Another possibility was that somebody had heard something from the other side about Hog’s Cay, and sent out an unofficial bodyguard. It seemed unlikely to Pibble that this man should be playing cricket with kids, rather than making himself known at Porphyrocolpos. More frighteningly likely was that he no longer worked for Department J—that he was the hired killer they had dreamed up in the Tank. That was certainly conceivable—the contact could have been made in the Mafia scare of ’67. What was less conceivable was that Butler would have missed his first shot and not fired a second—unless, like the man in the Buchan story—he had brought bullets of the wrong calibre to reload. No, he was a professional, dammit. But just suppose … was he now going to wipe out the inconvenient Pibble, who had recognised him? Far more likely he would try to spin Pibble some tale which would allow him to get another crack at Thanatos. The only hope was to wait and see.

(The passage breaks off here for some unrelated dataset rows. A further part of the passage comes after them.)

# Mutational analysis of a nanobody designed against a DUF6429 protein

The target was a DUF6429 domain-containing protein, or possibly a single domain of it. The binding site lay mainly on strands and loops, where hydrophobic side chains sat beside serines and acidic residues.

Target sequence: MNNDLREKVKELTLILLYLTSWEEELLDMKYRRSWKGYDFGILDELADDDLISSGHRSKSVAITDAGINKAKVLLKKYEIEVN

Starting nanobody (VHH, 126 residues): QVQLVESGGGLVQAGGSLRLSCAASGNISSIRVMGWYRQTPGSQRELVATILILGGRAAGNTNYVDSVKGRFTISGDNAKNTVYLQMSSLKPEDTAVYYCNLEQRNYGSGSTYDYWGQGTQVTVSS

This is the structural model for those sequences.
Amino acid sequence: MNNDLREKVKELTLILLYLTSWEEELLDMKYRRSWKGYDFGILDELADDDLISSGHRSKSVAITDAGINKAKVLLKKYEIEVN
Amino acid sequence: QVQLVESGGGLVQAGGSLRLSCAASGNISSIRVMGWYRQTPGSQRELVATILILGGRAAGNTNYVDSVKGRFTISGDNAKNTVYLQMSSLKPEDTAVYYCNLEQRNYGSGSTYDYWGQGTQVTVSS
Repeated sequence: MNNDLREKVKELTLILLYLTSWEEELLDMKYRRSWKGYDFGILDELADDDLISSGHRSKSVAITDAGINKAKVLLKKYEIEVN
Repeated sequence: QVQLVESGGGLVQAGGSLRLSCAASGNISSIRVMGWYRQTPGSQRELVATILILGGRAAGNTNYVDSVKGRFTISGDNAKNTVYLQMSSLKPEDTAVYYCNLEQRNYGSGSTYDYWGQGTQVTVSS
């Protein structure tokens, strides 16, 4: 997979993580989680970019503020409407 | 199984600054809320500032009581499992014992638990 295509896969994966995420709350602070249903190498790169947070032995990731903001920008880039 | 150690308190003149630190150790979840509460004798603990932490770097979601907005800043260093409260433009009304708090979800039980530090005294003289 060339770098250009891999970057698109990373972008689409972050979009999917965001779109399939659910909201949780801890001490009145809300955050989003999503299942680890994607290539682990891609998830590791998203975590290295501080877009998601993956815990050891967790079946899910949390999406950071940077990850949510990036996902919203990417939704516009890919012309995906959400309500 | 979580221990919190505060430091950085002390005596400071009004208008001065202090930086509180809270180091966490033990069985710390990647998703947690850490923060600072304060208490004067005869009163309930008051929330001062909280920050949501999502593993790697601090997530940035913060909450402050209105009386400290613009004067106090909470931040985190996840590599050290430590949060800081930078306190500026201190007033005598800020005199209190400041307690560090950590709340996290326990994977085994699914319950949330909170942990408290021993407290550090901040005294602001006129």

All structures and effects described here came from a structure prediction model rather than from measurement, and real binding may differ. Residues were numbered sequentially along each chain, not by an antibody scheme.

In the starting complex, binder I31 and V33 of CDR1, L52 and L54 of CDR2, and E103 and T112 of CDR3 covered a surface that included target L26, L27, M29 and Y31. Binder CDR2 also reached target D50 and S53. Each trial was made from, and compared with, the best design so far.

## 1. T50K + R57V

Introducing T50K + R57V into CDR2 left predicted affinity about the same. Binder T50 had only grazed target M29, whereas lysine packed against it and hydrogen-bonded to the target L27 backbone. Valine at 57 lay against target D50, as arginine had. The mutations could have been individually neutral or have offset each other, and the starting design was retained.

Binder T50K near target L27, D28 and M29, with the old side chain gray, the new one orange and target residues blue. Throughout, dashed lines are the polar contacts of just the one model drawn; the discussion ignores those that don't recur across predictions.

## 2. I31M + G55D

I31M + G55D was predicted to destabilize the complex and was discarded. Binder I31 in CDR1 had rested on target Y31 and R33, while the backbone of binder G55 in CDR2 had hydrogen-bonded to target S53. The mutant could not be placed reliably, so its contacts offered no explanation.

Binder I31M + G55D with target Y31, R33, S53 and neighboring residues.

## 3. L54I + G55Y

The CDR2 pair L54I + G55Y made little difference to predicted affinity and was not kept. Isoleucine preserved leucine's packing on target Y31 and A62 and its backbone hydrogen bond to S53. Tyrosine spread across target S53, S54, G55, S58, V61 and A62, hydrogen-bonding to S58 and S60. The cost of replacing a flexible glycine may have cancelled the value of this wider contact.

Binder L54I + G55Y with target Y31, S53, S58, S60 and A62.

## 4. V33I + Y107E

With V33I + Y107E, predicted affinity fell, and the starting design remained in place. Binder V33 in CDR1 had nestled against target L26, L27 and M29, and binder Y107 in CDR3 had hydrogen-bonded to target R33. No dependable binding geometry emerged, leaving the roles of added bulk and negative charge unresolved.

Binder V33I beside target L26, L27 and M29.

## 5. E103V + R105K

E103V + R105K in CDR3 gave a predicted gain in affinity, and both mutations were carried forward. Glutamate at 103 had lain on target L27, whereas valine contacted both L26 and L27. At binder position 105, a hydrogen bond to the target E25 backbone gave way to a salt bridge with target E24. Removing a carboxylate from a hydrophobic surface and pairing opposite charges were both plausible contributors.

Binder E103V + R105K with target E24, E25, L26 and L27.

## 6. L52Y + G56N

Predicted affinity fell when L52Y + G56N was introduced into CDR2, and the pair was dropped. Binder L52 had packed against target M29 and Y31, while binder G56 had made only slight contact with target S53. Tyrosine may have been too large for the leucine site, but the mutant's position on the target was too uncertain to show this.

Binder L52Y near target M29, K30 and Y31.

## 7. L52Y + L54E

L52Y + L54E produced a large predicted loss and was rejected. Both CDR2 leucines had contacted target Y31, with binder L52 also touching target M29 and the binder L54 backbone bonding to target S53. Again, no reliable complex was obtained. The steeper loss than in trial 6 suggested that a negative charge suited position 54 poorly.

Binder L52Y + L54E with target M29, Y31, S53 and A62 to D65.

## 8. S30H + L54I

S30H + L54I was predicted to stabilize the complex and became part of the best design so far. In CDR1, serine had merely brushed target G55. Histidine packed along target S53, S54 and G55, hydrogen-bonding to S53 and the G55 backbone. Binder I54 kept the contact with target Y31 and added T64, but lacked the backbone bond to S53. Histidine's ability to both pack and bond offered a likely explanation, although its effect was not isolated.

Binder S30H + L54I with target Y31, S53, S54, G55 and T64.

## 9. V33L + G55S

As the road rose, more of the terraces had been let go, though tethered goats and donkeys grazed them. Away to his left a gang of hired olive-pickers, the poorest people on the island, laboured and shrilled. At each step the sea seemed to become larger and the island smaller—soon he might be able to see Zakinthos, dull on the south-eastern horizon. Just beyond where the road dipped over the first real ridge he found the path he had been told about by Serafino, leading up to his right along the slope and finishing at a small white house that lay in a fold at the foot of the southernmost of the island’s two mountains.

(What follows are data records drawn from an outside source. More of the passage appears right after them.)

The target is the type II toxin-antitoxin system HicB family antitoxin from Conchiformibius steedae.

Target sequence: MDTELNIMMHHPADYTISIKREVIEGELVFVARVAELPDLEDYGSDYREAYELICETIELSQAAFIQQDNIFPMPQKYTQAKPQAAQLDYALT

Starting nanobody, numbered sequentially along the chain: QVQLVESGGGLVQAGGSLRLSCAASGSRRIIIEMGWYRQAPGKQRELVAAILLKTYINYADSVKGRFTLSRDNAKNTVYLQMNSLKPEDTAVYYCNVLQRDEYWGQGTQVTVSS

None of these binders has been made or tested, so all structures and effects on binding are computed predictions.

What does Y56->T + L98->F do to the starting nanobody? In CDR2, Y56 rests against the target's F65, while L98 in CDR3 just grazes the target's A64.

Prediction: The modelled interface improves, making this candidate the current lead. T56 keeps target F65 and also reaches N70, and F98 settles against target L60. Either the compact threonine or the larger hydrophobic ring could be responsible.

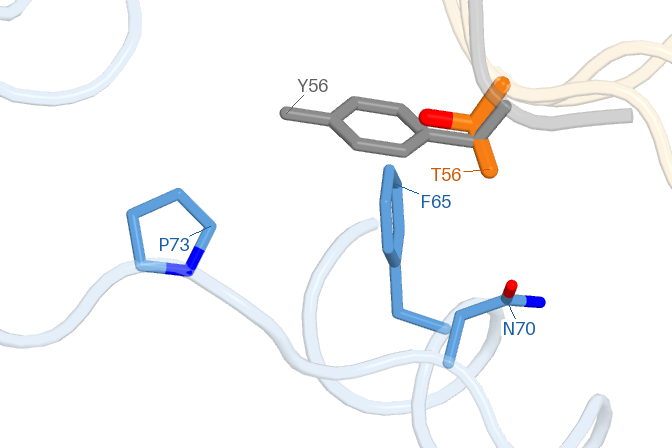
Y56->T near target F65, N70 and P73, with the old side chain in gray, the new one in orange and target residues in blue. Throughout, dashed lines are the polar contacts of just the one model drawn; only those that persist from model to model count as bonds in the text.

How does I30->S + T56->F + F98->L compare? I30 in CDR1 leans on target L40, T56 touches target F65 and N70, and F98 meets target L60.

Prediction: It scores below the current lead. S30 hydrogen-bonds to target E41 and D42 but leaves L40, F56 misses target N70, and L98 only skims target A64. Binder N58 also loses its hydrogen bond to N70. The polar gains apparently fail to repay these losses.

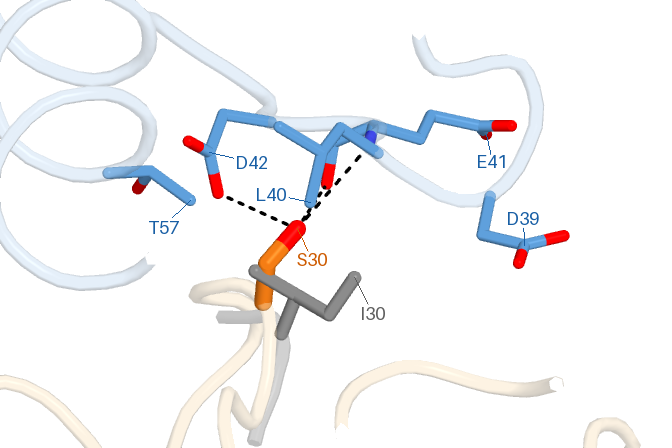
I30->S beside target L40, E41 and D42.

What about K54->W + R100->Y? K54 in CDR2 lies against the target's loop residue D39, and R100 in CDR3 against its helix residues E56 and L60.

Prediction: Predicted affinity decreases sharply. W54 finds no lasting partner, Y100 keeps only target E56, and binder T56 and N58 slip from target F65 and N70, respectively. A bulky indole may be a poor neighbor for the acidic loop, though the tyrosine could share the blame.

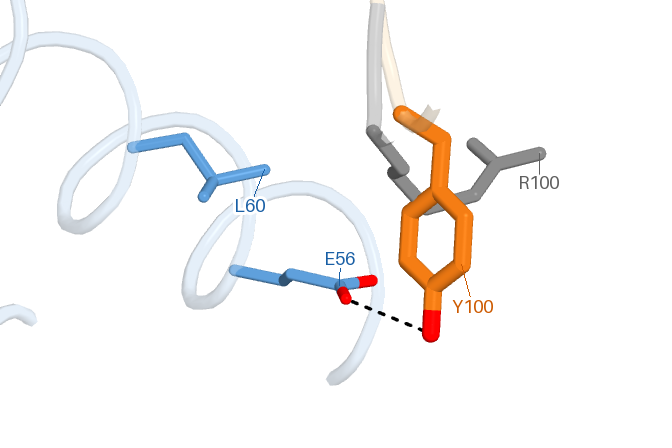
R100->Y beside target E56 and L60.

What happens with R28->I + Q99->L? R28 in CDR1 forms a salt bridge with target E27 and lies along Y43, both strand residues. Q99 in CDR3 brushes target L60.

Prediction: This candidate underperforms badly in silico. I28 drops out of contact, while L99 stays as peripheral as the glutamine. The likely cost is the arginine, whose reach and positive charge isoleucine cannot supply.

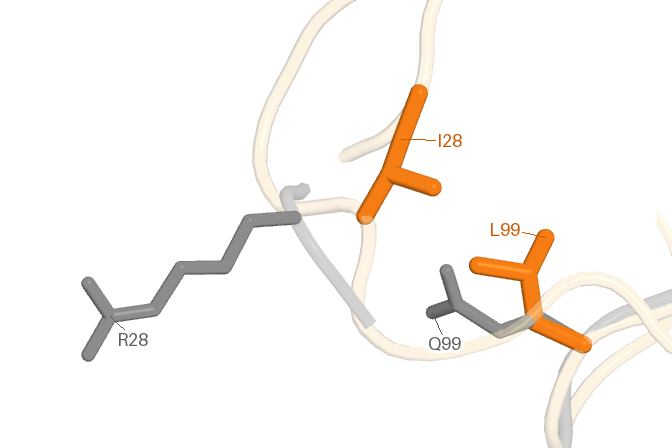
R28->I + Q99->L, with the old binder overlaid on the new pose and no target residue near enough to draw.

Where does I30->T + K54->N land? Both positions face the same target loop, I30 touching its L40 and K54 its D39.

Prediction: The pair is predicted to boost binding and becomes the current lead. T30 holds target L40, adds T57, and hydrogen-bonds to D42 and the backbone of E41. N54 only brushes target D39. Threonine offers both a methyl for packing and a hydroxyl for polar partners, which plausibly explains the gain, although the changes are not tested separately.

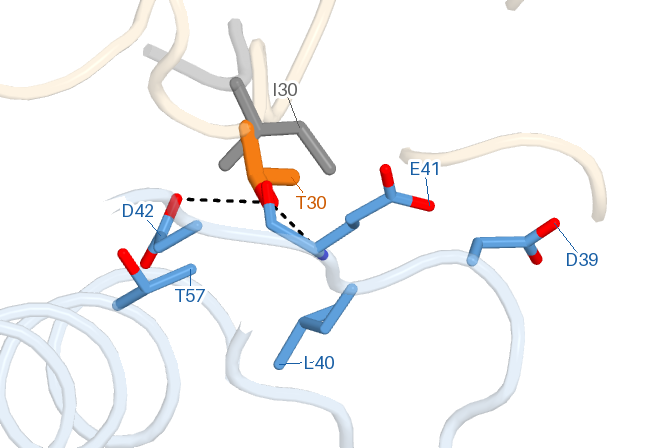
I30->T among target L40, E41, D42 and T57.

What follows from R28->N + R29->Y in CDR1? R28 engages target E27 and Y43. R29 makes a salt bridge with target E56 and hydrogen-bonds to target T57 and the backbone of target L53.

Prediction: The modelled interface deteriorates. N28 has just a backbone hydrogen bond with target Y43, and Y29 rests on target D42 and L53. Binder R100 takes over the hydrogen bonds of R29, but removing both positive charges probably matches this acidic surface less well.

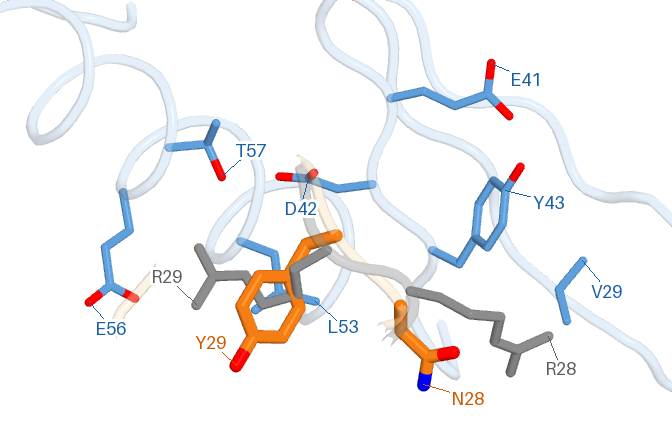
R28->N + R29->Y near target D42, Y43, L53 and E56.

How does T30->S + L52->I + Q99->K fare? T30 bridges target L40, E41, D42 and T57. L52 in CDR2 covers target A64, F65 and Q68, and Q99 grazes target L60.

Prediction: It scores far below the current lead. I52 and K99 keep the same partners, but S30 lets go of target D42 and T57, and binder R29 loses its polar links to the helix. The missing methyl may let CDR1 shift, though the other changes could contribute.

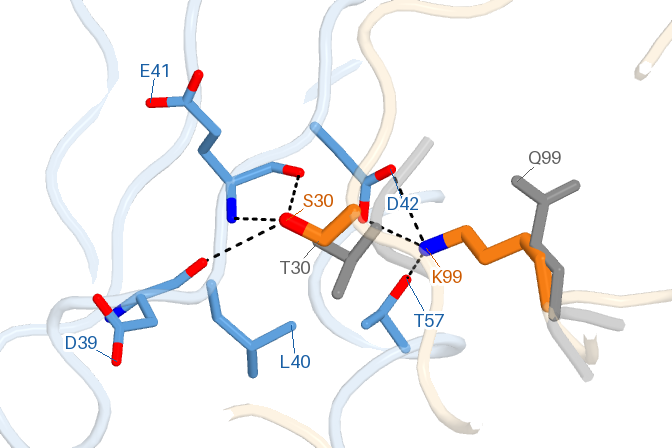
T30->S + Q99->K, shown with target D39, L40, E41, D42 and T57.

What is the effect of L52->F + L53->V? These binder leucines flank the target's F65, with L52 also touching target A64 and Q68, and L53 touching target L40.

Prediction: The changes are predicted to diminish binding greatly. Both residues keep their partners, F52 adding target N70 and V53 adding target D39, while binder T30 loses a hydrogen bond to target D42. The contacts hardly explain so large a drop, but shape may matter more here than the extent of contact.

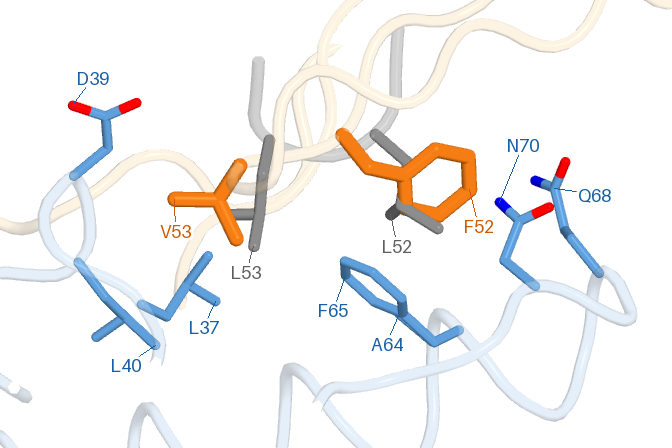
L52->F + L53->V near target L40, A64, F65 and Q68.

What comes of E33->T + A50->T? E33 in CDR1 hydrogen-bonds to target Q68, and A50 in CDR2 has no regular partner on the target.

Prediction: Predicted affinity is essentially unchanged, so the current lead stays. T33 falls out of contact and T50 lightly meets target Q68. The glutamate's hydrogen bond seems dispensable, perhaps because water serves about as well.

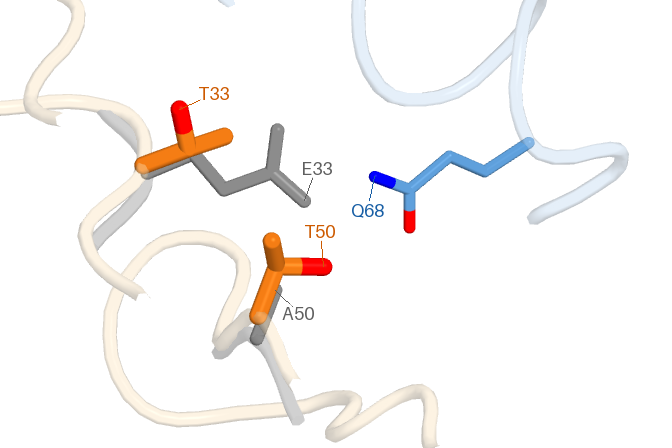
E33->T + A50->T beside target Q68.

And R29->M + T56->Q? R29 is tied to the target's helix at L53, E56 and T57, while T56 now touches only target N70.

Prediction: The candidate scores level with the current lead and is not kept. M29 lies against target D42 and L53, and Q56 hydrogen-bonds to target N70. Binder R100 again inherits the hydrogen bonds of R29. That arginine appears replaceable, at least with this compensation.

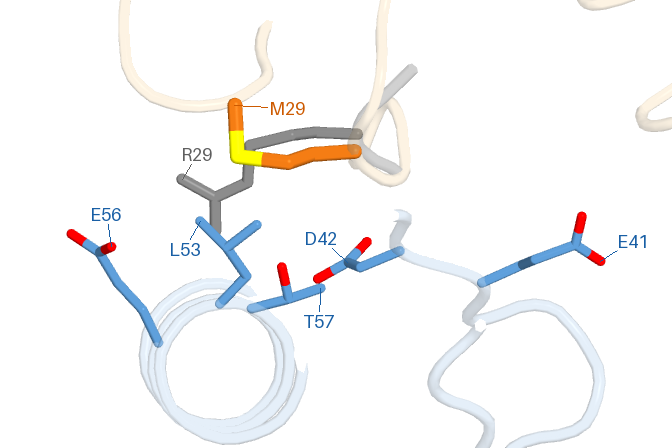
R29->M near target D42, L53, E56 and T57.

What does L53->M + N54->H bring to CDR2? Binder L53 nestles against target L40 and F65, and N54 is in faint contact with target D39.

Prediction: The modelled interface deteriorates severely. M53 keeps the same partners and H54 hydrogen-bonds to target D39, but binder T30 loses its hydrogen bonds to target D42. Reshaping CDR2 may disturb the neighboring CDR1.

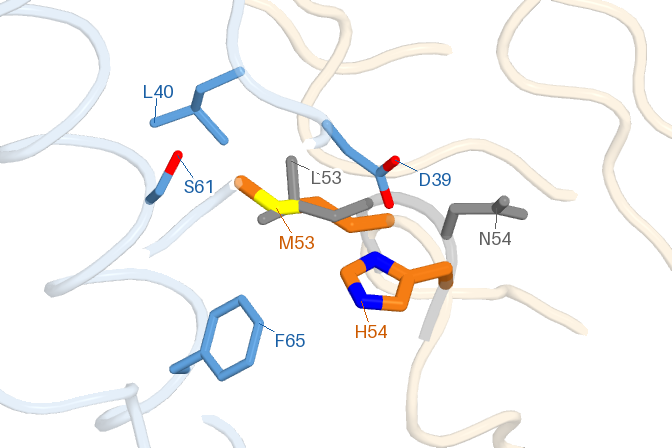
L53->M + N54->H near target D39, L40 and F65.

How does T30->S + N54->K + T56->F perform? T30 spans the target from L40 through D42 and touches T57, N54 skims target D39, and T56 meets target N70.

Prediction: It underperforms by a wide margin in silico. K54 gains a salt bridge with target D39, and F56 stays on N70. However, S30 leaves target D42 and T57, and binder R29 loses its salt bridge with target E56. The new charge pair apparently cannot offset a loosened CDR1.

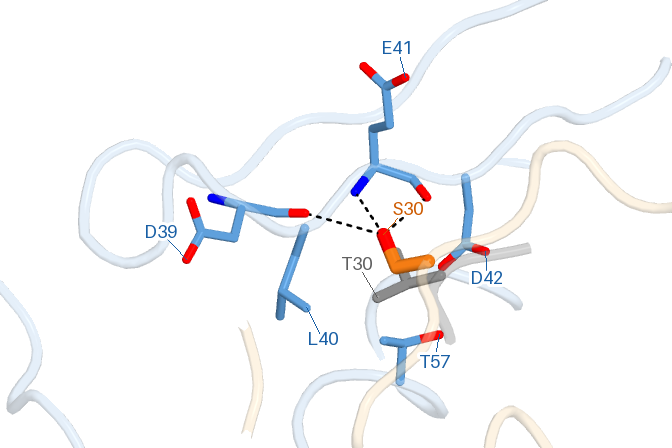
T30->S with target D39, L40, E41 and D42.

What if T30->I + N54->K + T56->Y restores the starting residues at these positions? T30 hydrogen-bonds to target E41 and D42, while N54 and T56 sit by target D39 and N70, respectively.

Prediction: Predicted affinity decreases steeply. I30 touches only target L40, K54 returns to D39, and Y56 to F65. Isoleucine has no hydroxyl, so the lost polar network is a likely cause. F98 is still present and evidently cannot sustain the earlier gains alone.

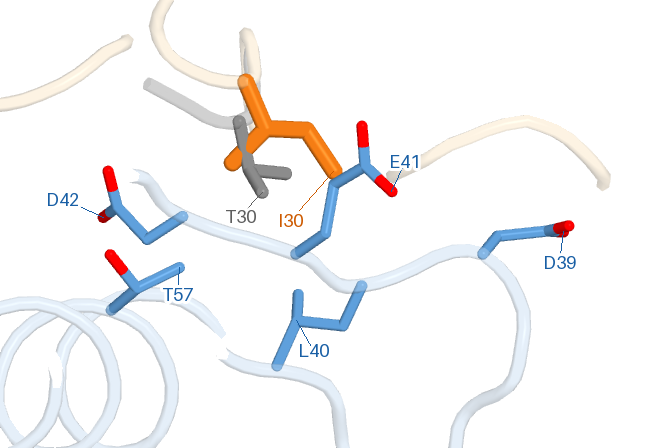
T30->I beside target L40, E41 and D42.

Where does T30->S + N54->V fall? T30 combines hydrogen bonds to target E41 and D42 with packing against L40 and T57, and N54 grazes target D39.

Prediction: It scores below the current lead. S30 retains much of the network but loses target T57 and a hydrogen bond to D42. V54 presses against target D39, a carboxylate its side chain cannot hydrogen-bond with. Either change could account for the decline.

He was very hot when he arrived. The path was steeper than it had looked and had been blocked by the cottage’s chicken-run; the cottage seemed empty, so there was nothing for it but to pick his way among the flustered fowl expecting all the time to be yelled at, angrily and incomprehensibly, by their hidden owner. Nothing happened. As the cackles died to clucks he sat down on a fiat tomb in the shade of a lemon tree and began to read the inscription on the monument opposite. It had been erected to Dorothea, adored wife of Captain Henry Davidson of the 23rd Foot and fifth daughter of Sir Thomas Hartle of Steep in the County of Hampshire, who died in Hyos of the scarlet fever in the thirty-seventh year of her age, leaving, beside her mourning spouse, eight bereaved sons and three weeping daughters. Patience was the chief of her virtues. Erected by general subscription among the regiment which her husband adorned with his valour. Here also were buried Sarah, aged eight; Thos, aged two; and George aged one month, all called to their Maker in the same week by the same fatal agency.

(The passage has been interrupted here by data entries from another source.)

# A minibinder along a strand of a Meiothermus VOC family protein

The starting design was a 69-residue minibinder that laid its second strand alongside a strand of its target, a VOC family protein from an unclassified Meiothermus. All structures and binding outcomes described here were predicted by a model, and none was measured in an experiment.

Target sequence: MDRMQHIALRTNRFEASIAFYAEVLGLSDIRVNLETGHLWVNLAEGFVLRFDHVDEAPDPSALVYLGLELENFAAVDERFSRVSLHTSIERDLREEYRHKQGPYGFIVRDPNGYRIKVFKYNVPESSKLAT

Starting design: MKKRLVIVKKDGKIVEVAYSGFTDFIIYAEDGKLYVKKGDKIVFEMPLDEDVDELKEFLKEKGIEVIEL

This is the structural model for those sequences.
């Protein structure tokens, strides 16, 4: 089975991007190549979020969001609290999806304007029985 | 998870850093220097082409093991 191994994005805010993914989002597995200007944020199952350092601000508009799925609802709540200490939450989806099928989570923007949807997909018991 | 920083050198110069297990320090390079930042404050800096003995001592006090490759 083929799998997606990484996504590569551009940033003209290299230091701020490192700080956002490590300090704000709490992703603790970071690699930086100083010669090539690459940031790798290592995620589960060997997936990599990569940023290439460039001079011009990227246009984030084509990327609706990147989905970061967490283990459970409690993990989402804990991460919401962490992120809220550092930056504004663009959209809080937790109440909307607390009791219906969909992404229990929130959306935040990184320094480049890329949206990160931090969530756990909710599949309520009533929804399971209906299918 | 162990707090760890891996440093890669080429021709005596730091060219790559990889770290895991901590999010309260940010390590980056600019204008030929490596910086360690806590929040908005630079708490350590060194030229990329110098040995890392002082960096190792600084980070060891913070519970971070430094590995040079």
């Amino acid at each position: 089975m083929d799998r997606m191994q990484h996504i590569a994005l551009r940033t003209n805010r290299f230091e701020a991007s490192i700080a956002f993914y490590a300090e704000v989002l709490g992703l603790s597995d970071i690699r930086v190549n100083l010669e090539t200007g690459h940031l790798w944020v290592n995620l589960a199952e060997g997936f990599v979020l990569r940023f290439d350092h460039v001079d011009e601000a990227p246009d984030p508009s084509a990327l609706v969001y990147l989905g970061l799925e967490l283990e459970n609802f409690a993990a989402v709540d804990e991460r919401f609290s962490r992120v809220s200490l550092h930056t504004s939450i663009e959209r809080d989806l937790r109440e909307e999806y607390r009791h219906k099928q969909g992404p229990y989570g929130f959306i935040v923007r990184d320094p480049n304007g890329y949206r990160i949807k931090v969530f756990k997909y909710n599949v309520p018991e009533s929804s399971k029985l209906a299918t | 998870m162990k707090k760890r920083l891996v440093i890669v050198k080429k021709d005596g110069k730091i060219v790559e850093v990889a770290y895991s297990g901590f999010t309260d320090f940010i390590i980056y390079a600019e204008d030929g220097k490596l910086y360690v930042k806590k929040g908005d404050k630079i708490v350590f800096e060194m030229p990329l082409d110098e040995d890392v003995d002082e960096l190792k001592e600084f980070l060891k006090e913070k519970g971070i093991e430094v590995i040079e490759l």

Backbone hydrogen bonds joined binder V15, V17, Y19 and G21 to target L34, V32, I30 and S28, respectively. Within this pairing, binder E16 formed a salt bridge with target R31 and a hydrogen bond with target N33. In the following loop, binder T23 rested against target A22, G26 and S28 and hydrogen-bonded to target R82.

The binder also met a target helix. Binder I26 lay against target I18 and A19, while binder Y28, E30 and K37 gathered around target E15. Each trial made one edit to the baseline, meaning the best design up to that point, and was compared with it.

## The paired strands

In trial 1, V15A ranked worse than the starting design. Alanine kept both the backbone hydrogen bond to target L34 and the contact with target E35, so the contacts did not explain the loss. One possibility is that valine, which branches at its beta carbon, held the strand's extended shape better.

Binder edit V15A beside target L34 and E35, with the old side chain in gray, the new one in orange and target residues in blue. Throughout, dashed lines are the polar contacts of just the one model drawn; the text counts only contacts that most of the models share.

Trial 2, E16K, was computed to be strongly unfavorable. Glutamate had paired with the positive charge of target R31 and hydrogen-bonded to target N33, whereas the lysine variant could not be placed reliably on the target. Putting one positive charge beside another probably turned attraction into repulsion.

The cemetery, to a man of Pibble’s temperament, was inconceivably strange and moving. Under the neat rows of orange and lemon trees the white stones lay cool. The air was full of the sharp scent of citrus, and the glossy dark leaves drank up the sun, so that there was none of the dazzle that seemed to batter one’s eyes elsewhere on the island. The cemetery slept in a shallow cup of bare hills, looking out across the cottage tiles to the sea. It would be a good place to die, Pibble thought, supposing Butler were coming up the hill to arrange that.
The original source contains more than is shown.